Our rapid-fire exchange reminded me of London in the eighteenth century. Or James Joyce’s Dublin, at the beginning of the twentieth.
In those times and places, people were accustomed to sending a letter to a friend and getting a response delivered on the very same day! In an age without telephones, the postal service made correspondence almost instantaneous.
On the fourth of this month, my friend Bob sent me, from Needham, a three-page typewritten letter in response to one of my recent columns. In it, he shared his view of spirituality, an outlook that differs sharply from my own.
The letter also carried less lofty news such as usually travels between friends. To my surprise, the envelope contained, in addition, a welcome bonus: a sheaf of eight new poems.
Bob is no kitchen poet but rather a serious artist whose work has been widely published. These particular poems focus largely upon his recent experience of surgery. Reading them, I marveled at his ability to develop insights into deep reality while under hospital-induced physical duress.
His material moved me to respond promptly. In fact, I sent a letter back to Bob on May 7th, the day after I received his. I expected that this swift exchange would most likely bring our letters to a halt for a while.
To my astonishment, however, I found in my mailbox another letter from my friend, on May 9th, the second day after I had sent mine. I thought it impossible that a reply from him could reach me in that short a time. The U.S. Postal Service, I told myself, is simply not that efficient.
This latest letter was a mere two typewritten pages long. It was sparked largely by something I had said about Stoner, a novel that I wanted to recommend to Bob.
I had never heard of this novel until our book group selected it for reading in March. Contrary to my expectations, I found the work a fine piece of fiction. Why, I wondered, had Stoner, first published in 1965, been so neglected and its author largely forgotten?
To my astonishment, Bob replied that, not only had he read the novel with appreciation, but that its author, John Williams, had been one of his mentors in graduate school. In the early 1960s, Bob had been at the University of Denver where Williams was on the faculty, teaching English and creative writing.

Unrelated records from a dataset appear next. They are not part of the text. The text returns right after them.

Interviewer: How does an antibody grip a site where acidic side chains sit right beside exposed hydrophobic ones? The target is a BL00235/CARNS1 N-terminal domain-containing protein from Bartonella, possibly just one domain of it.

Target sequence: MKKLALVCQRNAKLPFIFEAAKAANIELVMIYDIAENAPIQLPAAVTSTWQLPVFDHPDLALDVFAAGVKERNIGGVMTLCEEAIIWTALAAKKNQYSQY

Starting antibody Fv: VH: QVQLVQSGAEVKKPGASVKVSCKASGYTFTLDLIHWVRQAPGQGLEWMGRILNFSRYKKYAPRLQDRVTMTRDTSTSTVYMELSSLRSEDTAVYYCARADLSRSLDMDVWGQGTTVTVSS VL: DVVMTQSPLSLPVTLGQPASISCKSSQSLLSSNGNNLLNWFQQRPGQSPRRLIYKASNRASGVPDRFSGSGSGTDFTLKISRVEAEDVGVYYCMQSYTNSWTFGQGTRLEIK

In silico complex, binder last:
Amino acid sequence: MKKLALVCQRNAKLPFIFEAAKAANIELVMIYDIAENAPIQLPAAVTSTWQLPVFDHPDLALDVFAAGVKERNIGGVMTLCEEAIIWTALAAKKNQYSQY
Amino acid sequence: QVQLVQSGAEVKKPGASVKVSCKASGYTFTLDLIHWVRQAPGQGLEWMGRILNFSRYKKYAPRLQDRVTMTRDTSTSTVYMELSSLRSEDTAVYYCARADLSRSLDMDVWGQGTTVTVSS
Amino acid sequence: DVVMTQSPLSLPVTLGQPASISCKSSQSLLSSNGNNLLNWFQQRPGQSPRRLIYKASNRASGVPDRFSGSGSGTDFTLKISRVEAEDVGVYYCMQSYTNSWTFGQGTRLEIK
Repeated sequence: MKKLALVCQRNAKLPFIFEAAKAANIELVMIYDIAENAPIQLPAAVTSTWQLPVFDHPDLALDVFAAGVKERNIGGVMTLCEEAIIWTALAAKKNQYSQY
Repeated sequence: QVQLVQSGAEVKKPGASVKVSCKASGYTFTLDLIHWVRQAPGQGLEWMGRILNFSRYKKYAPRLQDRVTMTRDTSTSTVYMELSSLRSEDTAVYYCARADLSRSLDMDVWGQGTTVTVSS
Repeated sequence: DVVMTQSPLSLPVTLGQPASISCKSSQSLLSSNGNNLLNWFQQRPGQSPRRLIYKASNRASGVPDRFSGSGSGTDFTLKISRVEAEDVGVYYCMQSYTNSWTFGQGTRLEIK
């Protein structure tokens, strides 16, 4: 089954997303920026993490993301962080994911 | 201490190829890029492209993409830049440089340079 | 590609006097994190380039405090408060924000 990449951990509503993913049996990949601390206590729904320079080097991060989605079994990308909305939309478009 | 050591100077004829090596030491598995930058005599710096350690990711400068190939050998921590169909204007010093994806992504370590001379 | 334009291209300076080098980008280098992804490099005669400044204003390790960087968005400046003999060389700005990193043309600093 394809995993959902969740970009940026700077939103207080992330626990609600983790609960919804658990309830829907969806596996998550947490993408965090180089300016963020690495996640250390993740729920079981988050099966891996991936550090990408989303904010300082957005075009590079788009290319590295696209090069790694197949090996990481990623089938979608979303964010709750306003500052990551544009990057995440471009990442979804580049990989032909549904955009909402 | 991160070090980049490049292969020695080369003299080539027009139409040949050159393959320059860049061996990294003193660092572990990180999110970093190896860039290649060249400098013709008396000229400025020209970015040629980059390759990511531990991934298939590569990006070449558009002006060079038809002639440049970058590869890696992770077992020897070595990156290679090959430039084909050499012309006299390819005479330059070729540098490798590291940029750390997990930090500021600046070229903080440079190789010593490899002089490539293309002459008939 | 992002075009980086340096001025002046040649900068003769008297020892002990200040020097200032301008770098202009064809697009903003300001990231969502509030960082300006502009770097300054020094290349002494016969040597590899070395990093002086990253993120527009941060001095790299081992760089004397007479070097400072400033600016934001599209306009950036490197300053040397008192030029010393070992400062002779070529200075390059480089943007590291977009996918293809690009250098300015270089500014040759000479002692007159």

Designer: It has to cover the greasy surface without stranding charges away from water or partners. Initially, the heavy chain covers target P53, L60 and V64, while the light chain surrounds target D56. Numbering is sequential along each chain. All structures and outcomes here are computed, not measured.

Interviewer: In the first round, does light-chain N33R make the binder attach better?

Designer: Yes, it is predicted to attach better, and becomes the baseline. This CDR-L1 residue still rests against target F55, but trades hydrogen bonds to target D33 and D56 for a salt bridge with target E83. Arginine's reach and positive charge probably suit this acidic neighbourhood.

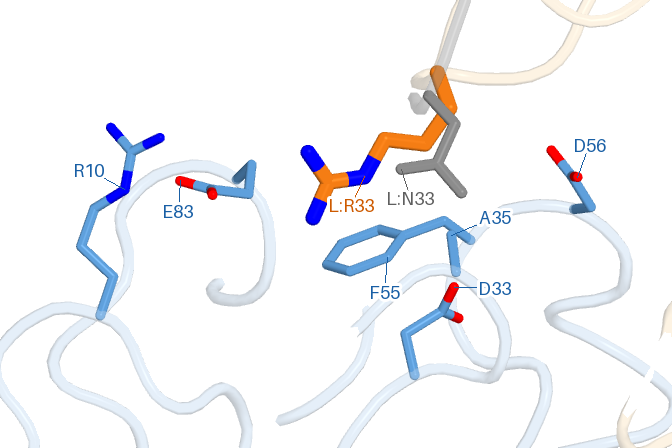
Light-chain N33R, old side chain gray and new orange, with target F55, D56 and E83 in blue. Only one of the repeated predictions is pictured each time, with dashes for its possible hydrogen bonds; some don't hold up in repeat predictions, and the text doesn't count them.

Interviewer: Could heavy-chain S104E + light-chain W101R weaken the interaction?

In addition to novels, Williams also wrote poetry, and good poetry at that. My friend Bob credits this teacher with nurturing his own efforts at poetry more effectively than all of his other teachers put together.

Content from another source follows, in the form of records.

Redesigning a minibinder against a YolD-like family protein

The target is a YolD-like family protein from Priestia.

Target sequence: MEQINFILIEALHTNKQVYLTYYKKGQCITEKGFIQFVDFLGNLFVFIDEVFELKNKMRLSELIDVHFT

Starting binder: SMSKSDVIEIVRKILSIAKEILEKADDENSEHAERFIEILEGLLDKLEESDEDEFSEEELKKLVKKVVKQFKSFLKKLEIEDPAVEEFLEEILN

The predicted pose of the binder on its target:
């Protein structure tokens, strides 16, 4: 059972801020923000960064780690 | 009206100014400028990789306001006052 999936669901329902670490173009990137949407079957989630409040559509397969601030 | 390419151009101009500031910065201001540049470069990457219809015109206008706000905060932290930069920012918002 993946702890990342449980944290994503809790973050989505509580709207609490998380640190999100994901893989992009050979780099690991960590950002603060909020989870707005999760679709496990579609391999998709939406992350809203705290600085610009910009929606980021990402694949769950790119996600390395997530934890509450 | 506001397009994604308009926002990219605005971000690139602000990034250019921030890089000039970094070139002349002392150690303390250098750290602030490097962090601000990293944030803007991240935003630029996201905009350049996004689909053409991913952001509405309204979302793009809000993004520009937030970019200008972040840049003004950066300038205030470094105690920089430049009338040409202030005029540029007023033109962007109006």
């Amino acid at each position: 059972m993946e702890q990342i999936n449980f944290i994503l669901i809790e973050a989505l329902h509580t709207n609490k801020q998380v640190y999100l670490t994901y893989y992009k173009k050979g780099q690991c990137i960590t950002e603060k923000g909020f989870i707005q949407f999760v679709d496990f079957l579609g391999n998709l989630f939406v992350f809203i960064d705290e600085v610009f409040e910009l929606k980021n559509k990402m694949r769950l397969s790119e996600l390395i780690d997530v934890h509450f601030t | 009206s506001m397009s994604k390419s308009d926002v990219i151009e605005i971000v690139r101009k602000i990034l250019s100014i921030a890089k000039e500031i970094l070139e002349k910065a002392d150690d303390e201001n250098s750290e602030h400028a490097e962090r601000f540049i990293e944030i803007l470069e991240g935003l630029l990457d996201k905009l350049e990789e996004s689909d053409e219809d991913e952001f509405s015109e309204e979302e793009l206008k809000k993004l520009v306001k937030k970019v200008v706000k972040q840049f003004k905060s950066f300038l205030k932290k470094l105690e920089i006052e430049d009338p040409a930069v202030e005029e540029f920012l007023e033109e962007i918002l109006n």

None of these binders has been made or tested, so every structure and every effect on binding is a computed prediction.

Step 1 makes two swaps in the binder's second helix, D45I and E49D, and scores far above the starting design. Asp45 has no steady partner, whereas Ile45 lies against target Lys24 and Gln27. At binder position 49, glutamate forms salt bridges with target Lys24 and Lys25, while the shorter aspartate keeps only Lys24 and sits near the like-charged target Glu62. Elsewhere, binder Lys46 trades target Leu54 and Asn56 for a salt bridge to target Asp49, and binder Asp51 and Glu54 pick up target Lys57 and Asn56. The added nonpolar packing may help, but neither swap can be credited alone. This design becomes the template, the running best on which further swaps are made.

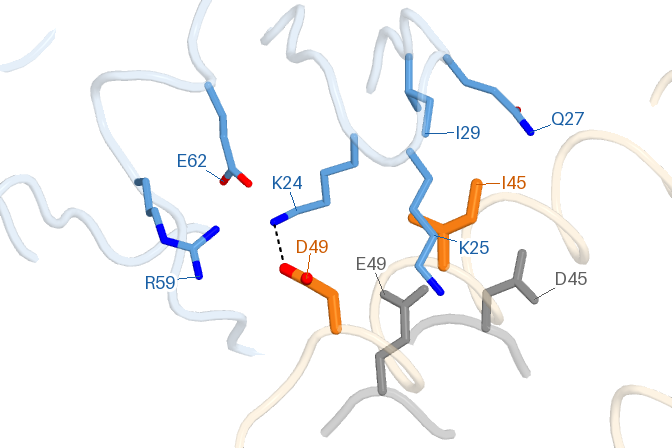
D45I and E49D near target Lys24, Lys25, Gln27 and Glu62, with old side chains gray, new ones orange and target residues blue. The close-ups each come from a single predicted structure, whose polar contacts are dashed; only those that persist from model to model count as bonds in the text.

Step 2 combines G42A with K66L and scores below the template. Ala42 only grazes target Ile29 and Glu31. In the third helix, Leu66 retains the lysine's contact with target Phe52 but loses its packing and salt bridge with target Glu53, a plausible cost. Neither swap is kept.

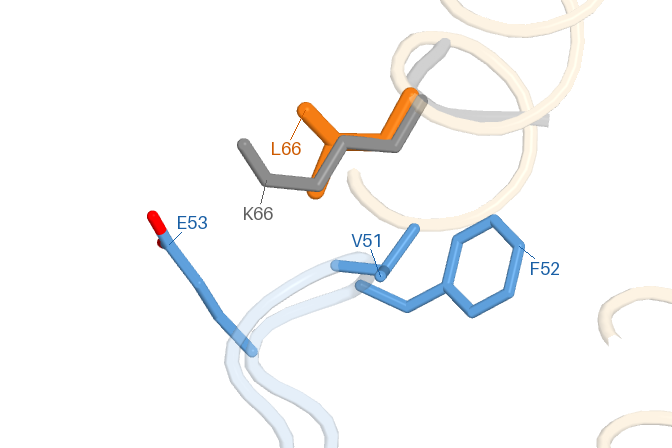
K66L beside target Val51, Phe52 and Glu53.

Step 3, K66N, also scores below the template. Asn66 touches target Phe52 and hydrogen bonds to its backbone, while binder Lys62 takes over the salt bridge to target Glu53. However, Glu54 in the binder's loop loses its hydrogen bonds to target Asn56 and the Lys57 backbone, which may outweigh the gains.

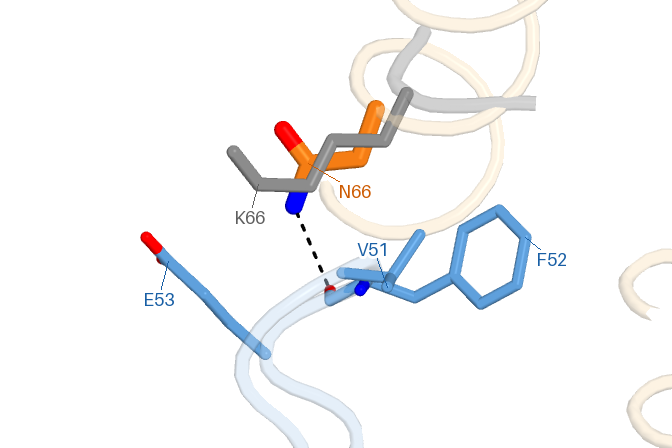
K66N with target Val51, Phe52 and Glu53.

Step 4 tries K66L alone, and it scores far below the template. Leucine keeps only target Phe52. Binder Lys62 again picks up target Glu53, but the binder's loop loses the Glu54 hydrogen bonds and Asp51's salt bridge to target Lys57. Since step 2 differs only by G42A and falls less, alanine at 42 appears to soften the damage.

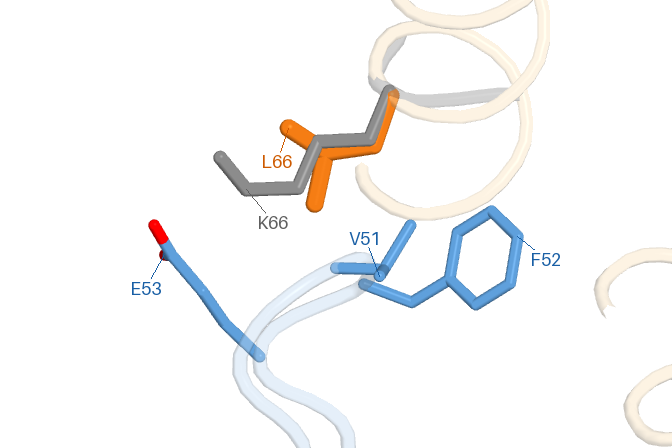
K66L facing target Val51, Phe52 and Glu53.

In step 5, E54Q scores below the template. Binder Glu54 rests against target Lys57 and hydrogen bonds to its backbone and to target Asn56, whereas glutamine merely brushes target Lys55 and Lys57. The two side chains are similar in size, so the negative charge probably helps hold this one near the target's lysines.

According to his former student, Williams was not without his personal problems. William Stoner, the protagonist of the novel, was also an academic beset with problems; and I wondered which of them the author might have shared.
I share these perhaps homely details of private correspondence as pointers to the pleasure that old-fashioned letter-writing can hold. The satisfactions of this activity are particularly well suited to later life. Many of us have more leisure than we once did. And we have accumulated a whole lot more experience to write about.

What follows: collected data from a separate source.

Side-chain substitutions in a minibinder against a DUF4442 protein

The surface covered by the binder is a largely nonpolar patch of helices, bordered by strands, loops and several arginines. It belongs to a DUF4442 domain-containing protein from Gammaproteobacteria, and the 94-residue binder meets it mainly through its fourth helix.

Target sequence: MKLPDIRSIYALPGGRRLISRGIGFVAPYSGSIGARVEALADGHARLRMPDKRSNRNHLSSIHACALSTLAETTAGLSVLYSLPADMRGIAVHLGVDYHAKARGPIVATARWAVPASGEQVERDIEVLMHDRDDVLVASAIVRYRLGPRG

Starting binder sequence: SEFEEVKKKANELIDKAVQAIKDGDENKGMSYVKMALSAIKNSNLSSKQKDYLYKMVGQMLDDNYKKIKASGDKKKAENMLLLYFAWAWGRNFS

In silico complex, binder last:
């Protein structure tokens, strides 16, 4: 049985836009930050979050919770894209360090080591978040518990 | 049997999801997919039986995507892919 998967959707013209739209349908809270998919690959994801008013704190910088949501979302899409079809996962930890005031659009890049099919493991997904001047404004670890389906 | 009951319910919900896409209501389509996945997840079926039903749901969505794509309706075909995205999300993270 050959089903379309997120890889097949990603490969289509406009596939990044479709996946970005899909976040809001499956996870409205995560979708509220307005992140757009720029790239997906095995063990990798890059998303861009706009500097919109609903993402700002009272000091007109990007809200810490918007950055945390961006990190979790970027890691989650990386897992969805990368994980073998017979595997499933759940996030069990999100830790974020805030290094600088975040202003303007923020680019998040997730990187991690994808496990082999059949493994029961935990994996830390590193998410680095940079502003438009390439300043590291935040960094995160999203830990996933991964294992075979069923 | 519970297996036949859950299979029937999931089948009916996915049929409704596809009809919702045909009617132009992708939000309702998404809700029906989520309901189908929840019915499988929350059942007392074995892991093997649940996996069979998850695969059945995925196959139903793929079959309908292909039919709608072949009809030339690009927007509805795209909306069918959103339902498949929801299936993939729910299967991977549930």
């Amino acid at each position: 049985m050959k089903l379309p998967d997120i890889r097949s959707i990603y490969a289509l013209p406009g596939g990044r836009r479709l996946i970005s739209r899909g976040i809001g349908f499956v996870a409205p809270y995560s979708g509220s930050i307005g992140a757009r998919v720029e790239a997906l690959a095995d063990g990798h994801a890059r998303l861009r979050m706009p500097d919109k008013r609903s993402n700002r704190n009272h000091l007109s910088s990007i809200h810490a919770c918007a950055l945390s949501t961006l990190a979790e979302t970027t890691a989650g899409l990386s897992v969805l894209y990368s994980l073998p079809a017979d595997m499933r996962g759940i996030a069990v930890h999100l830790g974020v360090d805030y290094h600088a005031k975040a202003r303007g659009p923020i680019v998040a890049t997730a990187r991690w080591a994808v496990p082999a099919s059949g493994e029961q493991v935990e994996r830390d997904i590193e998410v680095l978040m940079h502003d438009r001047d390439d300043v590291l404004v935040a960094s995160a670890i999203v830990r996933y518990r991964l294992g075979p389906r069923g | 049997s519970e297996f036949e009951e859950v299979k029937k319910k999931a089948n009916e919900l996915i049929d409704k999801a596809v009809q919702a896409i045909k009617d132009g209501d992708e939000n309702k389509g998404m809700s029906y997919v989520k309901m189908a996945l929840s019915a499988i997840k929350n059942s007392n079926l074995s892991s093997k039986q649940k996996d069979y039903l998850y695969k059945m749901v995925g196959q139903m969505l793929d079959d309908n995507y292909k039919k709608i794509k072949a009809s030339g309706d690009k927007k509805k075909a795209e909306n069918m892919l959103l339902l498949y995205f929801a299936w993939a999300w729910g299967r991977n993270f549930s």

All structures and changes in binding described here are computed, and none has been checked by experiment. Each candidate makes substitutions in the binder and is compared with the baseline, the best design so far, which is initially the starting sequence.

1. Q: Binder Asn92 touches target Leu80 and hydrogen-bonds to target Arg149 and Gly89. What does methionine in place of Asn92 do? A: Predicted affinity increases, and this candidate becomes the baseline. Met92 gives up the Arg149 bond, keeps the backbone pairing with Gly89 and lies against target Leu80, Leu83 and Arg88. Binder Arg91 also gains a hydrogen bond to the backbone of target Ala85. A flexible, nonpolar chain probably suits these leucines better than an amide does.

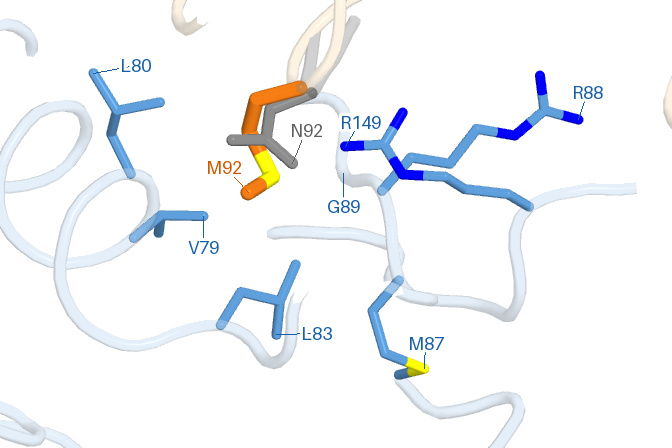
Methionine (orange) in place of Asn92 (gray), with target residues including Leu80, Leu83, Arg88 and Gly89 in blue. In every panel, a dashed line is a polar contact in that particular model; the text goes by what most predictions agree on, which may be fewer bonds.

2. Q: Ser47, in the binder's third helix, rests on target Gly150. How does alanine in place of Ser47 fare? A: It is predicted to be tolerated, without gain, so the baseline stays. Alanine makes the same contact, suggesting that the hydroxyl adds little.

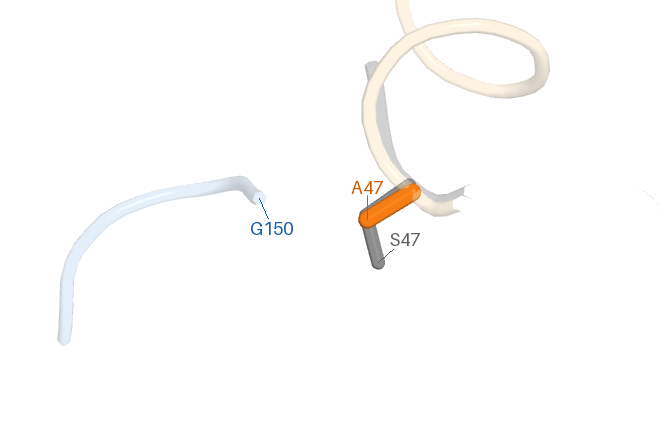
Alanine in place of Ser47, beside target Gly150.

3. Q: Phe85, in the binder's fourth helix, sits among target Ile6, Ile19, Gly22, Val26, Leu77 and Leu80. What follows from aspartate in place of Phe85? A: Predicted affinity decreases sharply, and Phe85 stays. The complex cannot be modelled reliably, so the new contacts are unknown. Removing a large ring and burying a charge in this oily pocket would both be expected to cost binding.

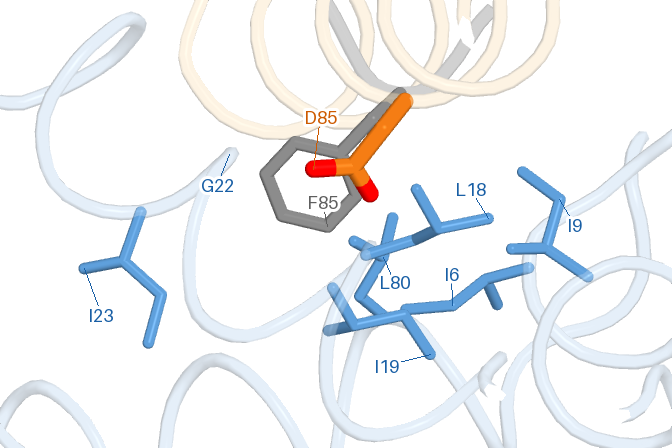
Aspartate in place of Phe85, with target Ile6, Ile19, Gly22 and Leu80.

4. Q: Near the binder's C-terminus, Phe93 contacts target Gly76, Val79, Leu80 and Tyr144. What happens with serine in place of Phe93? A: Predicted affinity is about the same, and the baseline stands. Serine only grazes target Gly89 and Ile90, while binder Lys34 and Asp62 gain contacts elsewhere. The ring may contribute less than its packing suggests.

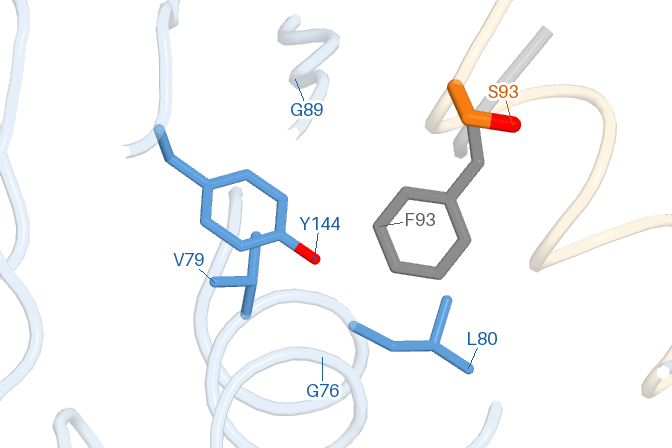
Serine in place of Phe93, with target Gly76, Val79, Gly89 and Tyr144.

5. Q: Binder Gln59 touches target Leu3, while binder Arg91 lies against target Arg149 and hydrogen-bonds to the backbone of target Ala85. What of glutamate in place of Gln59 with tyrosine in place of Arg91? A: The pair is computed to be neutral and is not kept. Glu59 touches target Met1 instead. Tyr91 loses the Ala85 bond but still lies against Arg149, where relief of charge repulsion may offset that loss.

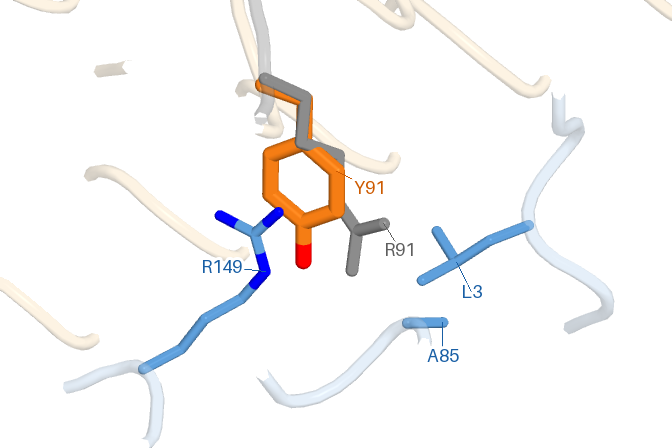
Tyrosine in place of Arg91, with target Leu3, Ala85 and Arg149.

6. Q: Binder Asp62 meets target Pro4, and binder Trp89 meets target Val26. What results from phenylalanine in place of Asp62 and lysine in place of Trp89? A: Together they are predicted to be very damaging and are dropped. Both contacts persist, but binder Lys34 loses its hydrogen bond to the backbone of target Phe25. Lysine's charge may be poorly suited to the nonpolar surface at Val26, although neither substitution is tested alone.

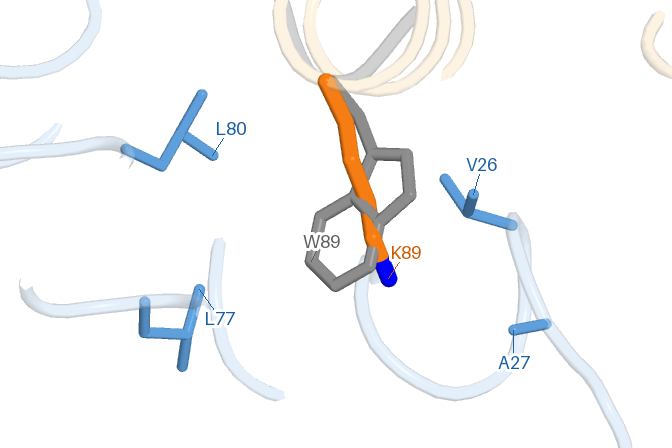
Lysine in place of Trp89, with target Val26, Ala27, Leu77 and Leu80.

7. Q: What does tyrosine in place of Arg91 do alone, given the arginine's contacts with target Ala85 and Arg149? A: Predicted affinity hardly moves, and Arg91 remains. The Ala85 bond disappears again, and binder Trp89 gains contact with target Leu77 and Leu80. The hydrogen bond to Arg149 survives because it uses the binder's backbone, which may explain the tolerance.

Yes, email provides almost instant gratification, but it also lends itself to sloppy expression. Walk into a bookstore and search for somebody’s collected emails.
You won’t find any. And, if you did, they probably would not make engrossing reading.
Most mail received at home by most people is not worth reading either. Unless you are a frequent writer of personal letters, you are quite unlikely to receive any such letters yourself. The advertisements and bills you get, no matter what, make the arrival of the letter carrier a non-event.
By contrast, Anne Fadiman, a favorite essayist, writes of the pleasure her father, the editor Clifton Fadiman, used to feel each day when the mail was delivered. In her book, At Large and At Small, she tells of the delight he found in this weekday ritual.
As the morning moved on, he would focus his binoculars on a mailbox at on the road below his house. When the flag on the box showed that the mail had arrived, he would tramp down to retrieve it and his day had begun.
He loved opening the mail, and finding whatever surprises it contained. As he experienced it, “the morning mail functions as the voice of the unpredictable and keeps alive for a few minutes a day the keen sense of the unplanned and the unplannable.”
Most of us have long since lost such pleasure, if we ever knew it. Modern technology, with its insistent rhythms, has drowned out this kind of subtle satisfaction.
My friend Bob and I, however, are resolved not to let time pass without at least occasional flurries of writing letters, promptly answered and quickly delivered.